▶ [Task brief]: Word for word, set down the lines from the one that contains "## 2. K58R and R77H" through the final line of the data; no pictures belong in the copy.

▶ [Material provided]:
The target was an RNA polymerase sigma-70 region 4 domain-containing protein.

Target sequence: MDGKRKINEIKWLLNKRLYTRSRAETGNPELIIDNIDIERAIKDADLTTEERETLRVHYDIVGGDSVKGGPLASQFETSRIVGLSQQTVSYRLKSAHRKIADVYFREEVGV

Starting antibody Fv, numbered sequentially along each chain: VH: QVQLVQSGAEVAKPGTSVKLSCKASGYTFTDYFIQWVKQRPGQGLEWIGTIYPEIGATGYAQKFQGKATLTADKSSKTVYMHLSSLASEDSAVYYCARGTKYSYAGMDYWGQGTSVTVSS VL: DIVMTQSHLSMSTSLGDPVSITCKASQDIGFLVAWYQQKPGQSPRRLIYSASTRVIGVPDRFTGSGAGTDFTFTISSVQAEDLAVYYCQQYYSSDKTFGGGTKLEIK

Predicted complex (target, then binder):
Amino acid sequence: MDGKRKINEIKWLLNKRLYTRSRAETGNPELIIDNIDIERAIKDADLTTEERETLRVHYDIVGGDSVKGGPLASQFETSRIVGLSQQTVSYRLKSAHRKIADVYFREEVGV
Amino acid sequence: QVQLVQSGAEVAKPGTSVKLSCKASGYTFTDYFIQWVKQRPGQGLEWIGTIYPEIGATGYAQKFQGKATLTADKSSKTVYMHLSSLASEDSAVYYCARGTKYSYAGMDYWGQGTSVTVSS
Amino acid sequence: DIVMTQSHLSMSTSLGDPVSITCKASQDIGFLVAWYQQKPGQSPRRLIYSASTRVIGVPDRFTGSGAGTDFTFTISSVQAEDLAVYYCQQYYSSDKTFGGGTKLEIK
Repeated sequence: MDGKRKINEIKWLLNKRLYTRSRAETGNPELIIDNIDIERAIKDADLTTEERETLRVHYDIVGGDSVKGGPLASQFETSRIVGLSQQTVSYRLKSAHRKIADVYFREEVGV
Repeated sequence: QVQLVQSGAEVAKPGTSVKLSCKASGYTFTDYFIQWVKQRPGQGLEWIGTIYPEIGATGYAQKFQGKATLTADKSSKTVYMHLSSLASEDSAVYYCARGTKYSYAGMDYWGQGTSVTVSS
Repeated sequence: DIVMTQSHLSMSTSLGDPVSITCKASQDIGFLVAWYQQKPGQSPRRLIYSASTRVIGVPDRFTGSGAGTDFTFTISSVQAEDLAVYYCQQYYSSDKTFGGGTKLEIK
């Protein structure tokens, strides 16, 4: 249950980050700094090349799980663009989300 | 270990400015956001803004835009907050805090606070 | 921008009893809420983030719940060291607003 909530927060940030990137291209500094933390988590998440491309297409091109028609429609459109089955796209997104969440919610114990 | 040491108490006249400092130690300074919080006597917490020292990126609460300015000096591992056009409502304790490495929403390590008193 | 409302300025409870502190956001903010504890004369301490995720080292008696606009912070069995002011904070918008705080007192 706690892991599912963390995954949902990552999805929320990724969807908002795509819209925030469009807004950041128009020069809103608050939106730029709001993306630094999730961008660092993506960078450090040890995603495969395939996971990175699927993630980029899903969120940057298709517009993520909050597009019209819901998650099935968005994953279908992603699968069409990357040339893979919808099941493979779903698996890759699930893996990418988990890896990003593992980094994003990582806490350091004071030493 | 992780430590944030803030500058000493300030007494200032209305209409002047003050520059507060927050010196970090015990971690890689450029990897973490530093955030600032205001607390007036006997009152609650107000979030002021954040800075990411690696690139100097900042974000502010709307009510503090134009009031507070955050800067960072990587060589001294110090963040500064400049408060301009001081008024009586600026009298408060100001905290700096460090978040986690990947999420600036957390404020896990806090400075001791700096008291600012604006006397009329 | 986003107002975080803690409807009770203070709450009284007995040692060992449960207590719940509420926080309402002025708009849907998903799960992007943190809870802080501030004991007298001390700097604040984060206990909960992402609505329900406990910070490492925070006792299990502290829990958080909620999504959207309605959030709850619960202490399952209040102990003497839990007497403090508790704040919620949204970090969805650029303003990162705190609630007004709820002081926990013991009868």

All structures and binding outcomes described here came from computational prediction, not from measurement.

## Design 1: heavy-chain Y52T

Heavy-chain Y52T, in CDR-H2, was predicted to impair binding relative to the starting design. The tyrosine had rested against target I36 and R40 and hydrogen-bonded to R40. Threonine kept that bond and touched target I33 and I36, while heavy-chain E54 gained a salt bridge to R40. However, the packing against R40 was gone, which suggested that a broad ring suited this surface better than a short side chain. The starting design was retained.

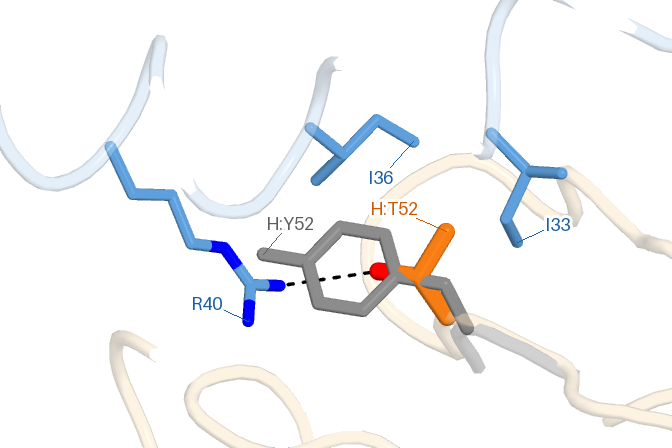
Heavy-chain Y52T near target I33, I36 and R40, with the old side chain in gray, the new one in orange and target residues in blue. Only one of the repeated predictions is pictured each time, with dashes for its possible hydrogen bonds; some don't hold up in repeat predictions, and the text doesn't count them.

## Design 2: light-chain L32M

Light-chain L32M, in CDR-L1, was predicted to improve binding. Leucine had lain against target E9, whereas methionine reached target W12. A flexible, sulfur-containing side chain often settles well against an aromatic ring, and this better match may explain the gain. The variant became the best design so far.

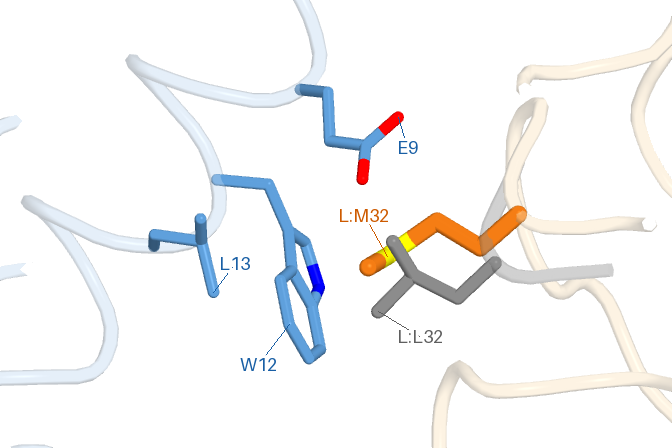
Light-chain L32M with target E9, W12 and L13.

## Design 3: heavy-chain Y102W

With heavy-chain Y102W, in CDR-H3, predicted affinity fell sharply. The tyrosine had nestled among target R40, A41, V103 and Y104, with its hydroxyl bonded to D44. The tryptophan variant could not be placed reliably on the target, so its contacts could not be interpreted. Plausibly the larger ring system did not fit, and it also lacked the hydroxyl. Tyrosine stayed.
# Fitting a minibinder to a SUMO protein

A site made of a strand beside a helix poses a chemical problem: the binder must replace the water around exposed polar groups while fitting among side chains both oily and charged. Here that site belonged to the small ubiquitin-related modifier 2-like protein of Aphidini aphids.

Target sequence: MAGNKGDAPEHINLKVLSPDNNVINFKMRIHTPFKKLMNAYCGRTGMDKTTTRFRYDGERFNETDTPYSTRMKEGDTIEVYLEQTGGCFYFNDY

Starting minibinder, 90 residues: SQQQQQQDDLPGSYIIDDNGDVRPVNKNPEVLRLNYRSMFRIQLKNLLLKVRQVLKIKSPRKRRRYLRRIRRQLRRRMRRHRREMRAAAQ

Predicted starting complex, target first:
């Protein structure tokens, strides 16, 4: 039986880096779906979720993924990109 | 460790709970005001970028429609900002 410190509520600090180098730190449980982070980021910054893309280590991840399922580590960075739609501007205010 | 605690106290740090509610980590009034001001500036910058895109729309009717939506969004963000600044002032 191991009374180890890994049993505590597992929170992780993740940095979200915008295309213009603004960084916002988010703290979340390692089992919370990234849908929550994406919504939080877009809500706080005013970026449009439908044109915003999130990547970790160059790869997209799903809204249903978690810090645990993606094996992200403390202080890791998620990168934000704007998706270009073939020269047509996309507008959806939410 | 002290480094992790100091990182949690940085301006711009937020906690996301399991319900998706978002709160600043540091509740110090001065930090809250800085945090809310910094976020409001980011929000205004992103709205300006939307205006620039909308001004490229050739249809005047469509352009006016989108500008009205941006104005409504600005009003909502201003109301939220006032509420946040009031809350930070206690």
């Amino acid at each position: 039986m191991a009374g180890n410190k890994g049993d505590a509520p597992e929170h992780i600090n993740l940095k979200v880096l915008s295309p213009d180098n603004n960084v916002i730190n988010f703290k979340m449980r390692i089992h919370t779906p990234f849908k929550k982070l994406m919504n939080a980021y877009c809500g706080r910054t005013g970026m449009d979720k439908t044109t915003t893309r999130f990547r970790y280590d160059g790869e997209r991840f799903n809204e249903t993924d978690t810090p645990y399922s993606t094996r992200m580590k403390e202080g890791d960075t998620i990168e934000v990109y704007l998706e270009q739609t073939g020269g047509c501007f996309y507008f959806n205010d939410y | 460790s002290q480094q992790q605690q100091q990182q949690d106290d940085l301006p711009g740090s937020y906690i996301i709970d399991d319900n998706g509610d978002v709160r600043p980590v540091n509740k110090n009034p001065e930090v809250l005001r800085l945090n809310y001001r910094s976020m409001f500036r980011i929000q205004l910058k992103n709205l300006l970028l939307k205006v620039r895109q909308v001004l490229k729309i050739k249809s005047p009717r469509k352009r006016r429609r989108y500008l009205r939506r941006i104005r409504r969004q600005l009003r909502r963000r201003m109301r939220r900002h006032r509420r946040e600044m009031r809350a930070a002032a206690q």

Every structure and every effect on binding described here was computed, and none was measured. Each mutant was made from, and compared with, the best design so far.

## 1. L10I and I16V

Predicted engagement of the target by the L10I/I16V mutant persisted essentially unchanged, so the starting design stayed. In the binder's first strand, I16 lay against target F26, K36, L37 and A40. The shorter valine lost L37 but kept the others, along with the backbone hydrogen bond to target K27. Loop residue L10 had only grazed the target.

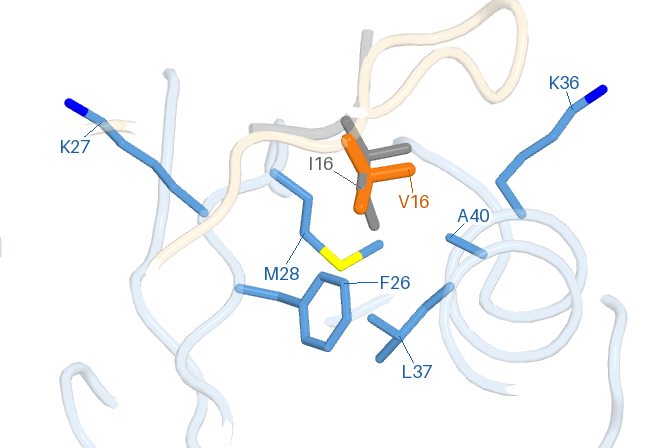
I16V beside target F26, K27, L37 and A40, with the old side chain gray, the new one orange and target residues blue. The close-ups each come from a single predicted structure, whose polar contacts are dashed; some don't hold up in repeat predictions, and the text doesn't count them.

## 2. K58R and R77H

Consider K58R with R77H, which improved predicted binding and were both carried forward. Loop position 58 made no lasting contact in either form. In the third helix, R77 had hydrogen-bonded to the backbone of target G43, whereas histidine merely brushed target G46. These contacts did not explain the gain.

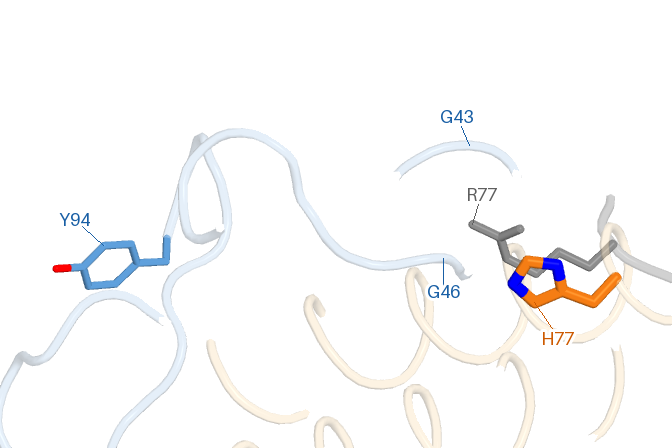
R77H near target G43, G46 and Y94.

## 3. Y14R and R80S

▶ [Result for this exercise]:
## 2. K58R and R77H

Consider K58R with R77H, which improved predicted binding and were both carried forward. Loop position 58 made no lasting contact in either form. In the third helix, R77 had hydrogen-bonded to the backbone of target G43, whereas histidine merely brushed target G46. These contacts did not explain the gain.

R77H near target G43, G46 and Y94.

## 3. Y14R and R80S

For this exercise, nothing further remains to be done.